Did you know my blog has more readers than Psychiatric Times and Family Process combined? That sad fact compels me to refer you all to something excellent in both.
For you parents out there (especially women):
Before the birth of your first child, what was your recollection of your own childhood relationship with your parents? Were Mom and Dad close to you, distant, domineering, warm, etc?
If the question was then asked four years after the birth of your first kid, how would your answer change, if at all?
Jerry Lewis, MD, writes in Psychiatric Times about a study he did in 1995. He interviewed young couples before the birth of their first child, and four years after, about their recollections of their own childhood.

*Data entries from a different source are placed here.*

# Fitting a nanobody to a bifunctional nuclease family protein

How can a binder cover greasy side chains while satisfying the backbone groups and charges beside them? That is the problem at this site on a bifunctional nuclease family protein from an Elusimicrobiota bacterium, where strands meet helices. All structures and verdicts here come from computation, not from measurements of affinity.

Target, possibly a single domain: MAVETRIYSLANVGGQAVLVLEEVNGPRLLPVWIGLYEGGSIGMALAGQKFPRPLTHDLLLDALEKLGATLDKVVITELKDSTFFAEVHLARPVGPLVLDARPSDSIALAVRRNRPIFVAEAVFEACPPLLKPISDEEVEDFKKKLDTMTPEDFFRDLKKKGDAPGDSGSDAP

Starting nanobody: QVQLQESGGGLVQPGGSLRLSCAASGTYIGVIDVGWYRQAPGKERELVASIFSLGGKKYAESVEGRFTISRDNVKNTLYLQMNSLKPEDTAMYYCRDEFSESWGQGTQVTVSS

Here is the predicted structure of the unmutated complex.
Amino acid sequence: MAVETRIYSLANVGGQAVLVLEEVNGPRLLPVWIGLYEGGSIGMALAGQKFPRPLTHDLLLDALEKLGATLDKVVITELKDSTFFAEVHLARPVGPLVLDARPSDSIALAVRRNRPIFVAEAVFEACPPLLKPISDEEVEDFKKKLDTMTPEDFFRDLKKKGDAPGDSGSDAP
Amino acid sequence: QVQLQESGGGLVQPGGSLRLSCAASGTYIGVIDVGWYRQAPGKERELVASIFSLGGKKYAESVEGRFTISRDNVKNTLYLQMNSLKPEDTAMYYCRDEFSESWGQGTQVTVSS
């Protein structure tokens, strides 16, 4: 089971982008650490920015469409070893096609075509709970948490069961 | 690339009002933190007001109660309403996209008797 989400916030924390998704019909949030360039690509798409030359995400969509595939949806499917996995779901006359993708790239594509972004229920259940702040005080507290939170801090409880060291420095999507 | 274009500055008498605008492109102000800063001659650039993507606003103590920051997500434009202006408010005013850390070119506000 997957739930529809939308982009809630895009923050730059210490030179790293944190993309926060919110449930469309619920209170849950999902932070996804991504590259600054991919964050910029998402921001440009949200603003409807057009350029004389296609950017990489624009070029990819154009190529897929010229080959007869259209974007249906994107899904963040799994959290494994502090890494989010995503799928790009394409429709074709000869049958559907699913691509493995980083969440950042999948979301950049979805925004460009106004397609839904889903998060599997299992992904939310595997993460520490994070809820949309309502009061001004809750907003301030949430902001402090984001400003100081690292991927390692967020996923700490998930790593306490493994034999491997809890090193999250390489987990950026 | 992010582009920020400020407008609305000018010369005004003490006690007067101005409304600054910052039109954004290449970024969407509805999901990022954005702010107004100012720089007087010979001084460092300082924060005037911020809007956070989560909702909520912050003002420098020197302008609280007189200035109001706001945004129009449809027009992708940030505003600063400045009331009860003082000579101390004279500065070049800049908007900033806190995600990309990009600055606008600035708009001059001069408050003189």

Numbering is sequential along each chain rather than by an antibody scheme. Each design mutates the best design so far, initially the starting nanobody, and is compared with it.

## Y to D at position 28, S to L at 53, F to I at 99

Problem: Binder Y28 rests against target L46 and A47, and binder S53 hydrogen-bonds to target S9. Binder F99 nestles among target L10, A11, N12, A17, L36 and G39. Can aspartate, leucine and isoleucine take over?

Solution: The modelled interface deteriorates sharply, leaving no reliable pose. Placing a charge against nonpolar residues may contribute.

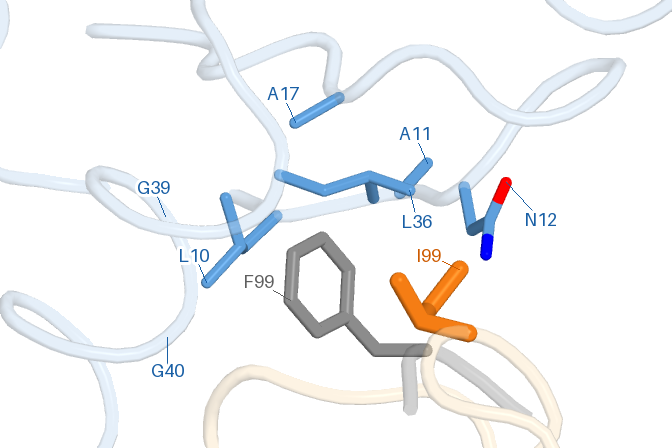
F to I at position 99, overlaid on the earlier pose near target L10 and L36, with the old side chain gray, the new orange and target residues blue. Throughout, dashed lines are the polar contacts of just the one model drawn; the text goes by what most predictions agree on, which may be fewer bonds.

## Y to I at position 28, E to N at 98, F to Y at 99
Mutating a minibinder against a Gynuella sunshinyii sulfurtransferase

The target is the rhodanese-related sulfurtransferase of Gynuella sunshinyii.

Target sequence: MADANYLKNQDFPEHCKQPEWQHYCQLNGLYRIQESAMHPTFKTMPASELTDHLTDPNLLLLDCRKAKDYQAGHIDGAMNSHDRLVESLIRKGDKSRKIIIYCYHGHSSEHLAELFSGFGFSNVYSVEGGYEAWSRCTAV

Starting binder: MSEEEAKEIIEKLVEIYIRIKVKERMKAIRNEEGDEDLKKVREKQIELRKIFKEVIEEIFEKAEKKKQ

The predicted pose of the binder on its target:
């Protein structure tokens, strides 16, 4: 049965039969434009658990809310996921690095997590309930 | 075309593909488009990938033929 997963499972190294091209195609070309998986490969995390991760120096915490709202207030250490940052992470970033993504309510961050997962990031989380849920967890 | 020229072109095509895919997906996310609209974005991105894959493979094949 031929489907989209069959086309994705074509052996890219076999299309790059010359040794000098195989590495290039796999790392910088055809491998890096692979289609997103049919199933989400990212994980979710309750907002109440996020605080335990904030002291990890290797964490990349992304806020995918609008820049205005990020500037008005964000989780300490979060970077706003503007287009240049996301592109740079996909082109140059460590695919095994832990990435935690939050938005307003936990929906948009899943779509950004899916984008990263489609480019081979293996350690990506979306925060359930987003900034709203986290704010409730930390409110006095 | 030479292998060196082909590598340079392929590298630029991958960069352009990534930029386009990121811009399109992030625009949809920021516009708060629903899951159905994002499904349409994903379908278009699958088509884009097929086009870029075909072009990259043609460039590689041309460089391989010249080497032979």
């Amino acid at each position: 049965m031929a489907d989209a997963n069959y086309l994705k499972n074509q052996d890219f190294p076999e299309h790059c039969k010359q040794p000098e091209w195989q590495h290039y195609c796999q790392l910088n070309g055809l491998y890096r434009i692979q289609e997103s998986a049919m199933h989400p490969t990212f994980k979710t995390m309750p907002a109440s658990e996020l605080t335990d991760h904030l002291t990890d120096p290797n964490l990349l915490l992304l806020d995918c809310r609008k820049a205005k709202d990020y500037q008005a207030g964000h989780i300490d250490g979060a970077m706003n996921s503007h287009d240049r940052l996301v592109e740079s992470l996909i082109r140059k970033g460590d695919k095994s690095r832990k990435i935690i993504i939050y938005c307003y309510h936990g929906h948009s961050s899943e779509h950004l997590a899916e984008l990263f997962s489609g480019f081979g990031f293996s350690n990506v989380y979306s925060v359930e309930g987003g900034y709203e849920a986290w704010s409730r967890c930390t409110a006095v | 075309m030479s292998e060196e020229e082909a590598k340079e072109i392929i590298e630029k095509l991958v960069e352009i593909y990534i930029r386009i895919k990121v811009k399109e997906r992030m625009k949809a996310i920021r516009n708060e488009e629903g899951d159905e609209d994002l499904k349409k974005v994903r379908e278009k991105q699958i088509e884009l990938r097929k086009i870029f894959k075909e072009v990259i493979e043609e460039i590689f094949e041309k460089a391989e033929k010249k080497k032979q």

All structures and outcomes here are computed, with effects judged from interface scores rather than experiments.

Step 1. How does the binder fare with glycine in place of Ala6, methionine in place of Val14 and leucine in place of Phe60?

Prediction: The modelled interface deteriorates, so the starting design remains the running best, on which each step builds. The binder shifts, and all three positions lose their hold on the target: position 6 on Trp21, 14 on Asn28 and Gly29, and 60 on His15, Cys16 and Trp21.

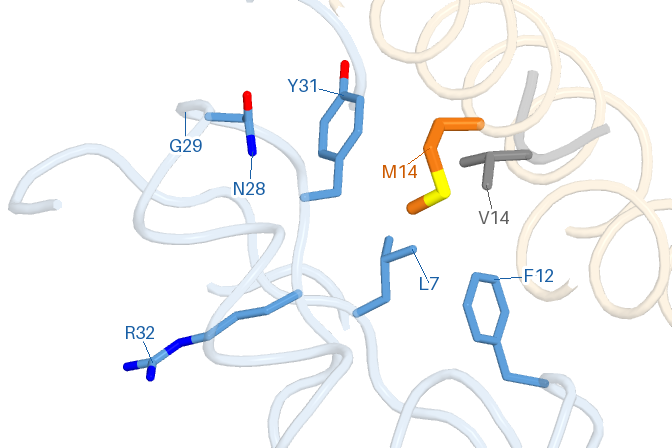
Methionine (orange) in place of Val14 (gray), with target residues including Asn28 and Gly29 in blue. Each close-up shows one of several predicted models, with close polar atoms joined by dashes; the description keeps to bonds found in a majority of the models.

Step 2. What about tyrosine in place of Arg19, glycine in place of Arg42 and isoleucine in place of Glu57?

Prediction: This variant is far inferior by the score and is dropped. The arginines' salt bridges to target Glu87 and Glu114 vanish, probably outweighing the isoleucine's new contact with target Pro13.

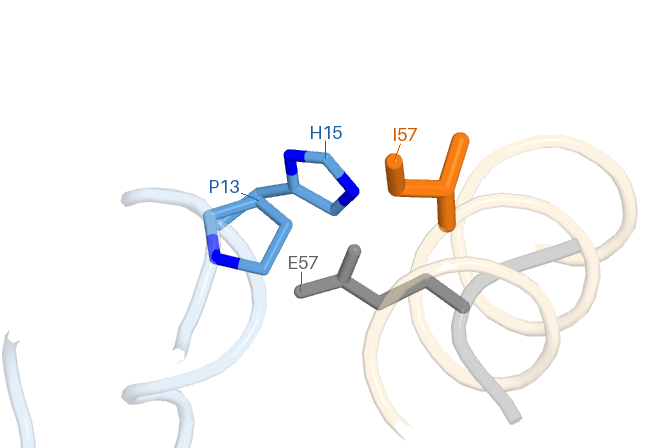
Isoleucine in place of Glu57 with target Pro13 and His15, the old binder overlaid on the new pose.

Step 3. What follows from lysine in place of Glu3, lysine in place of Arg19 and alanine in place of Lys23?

He found that having a kid did not change their recollections, with one single exception:
A number of the female participants changed their recollections of their fathers from positive to negative. After 4 years of parenting, they no longer recalled their fathers as being as affectionate and supportive during their childhoods as they had been before the birth of their child.I would have guessed the opposite, that most women would think better of their fathers after four years of motherhood: "wow, being a parent isn't easy, I have new respect for my Dad."
So why would a subgroup of women think worse of their fathers after they had kids? (Or: why would they think better of their fathers before having a kid?)
Perhaps women thought, "wow, look at all the attention and love I give my kid, my Dad never did that."
That would be my guess; but Lewis found a different reason.
...we found a clear pattern, and it had to do not with the female participants but their husbands. The women who changed their recollections [more negatively] had husbands who were depressed, who helped little with parenting, and who were observed to be less sensitive to their children than other fathers.
Hold on-- why wouldn't having a bad husband make you appreciate your Dad more? Joe is mean, my Dad wasn't. If you think your husband is detached, uninvolved, and moody, why wouldn't you idealize your Dad in comparison?
The women with depressed, unhelpful husbands did not report lower levels of marital satisfaction; rather they were maintained at high levels. One interpretation of our data was that the women's more negative memories of their fathers served the function of minimizing (or denying) their husbands' failure to be as helpful as needed. If this is all that can be expected of men, then I can no longer recall my father so positively!
So his theory is that these women selectively remembered negative things about their fathers in order to make their own husbands look better in comparison.
Let's say this is correct. It suggests a bigger problem: are these women willing to do this at the expense of their child who still has to live with him as a father?
The facts are these:
- before having a child, women thought highly of their fathers and their husbands/marriage.
- After birth, they continued to think highly of their husbands, but worse of their own fathers.
- The husbands were observed by their wives to be less sensitive to the kids than other fathers and helped less with parenting.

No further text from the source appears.